Show the expansion path from the first contract. Enterprise AI investors evaluate companies in part on whether the initial deployment creates a natural expansion into adjacent teams or use cases. Walk through how your first customer relationship has evolved or how you expect it to evolve. That story demonstrates understanding of the enterprise value creation model that distinguishes strong enterprise AI founders from those who are still figuring it out.
For VCs for AI-native enterprise software, Sky9 Capital invests from early stage through growth across AI-driven enterprise and related sectors, with a direct partner model and presence across key enterprise markets in North America and Asia. The same evaluation logic applies here as with any investor: verify the enterprise AI experience through portfolio references, find the partner who has navigated the specific sales motion you are running, and prioritize the relationship that will be most useful eighteen months after the wire hits.

Frequently asked questions about Sky9 Capital
Where is Sky9 Capital located? Sky9 Capital is a global venture capital firm with presence in Beijing, Boston, San Francisco, Shanghai and Singapore.

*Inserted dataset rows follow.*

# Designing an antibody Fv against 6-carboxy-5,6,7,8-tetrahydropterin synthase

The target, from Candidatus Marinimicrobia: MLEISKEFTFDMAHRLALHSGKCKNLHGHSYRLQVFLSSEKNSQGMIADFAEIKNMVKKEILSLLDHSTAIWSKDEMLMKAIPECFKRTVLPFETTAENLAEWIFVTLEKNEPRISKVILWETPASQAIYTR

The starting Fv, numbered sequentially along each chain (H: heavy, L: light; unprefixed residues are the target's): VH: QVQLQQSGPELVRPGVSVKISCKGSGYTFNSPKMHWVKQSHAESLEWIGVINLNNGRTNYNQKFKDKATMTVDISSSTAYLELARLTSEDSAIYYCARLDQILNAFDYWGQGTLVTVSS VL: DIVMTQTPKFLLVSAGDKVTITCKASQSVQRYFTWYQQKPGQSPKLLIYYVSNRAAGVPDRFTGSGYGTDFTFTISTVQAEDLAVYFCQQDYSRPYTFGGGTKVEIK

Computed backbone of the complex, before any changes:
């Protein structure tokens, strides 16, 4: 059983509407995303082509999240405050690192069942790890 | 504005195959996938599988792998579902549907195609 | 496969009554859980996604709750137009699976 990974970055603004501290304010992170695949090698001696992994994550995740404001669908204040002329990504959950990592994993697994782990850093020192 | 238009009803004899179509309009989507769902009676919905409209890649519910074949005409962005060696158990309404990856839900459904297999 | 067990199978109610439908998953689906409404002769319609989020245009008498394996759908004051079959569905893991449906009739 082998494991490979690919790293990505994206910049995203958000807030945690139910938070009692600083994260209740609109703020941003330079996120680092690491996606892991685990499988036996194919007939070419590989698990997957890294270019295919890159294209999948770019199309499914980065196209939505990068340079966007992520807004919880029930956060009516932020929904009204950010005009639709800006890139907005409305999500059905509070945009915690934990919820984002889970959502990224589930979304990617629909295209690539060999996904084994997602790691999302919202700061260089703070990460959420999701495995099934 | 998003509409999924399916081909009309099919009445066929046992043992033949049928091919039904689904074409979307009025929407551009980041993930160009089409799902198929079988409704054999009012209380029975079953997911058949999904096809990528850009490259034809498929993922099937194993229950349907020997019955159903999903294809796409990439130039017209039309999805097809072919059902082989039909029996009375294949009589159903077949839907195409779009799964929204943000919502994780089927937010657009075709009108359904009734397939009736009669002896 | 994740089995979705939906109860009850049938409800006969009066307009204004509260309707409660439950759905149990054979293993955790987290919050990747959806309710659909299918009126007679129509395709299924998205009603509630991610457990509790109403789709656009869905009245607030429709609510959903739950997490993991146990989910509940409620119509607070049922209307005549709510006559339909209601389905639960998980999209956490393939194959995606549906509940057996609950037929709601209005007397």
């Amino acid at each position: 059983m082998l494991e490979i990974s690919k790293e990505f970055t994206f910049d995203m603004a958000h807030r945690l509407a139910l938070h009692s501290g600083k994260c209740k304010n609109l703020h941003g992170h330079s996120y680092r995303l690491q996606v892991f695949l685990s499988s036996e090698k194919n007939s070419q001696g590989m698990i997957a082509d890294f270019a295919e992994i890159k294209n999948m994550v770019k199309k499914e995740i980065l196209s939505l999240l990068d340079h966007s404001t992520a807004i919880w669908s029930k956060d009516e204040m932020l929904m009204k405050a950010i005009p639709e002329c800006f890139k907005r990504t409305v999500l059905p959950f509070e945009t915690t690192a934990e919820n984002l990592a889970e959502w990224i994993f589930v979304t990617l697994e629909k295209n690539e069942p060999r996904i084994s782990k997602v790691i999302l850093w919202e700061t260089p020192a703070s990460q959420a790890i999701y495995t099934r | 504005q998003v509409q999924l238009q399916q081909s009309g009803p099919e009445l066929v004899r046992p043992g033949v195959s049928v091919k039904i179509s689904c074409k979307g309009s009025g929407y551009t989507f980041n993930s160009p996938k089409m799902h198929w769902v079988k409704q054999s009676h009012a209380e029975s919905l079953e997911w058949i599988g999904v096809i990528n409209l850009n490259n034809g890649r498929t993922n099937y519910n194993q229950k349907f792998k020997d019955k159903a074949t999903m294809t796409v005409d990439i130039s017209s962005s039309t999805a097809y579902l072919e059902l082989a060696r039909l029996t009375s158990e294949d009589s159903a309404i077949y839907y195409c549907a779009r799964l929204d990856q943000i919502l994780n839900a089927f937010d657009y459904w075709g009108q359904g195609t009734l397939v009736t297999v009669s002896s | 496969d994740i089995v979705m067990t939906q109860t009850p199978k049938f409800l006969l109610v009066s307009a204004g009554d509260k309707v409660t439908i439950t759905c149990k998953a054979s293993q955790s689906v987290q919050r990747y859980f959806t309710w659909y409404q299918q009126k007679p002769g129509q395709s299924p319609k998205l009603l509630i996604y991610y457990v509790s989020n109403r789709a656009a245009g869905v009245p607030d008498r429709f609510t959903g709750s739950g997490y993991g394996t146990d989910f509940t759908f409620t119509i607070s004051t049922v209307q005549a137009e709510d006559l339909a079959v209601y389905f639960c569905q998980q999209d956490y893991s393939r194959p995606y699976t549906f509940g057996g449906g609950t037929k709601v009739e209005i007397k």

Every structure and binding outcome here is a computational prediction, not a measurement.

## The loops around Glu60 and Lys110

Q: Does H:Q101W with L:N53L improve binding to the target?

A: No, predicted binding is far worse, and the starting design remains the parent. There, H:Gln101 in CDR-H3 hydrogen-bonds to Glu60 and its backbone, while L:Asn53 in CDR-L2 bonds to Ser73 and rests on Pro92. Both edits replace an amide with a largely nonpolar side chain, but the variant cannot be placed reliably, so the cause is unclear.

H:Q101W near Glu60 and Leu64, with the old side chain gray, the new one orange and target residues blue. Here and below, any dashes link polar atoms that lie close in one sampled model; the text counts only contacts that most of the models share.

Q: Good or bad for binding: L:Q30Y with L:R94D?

How much AUM does Sky9 Capital have? Sky9 Capital manages about $2B in AUM.
What sectors does Sky9 Capital mainly invest in? Sky9’s main focus areas are AI, consumer internet, fintech, deep tech, and biotech. Sky9 Digital, the firm’s dedicated global strategy, focuses on AI and blockchain-enabled financial infrastructure.
What countries/regions does Sky9 Capital mainly invest in? Sky9 presents itself as a global firm with presence in North America and Asia.
What well-known companies has Sky9 Capital invested in? Sky9 lists investments including ByteDance (TikTok), Pinduoduo (Temu), Kimi/Moonshot AI, WeRide, Webull, and ProducerAI (which joined Google Labs in 2026), among others.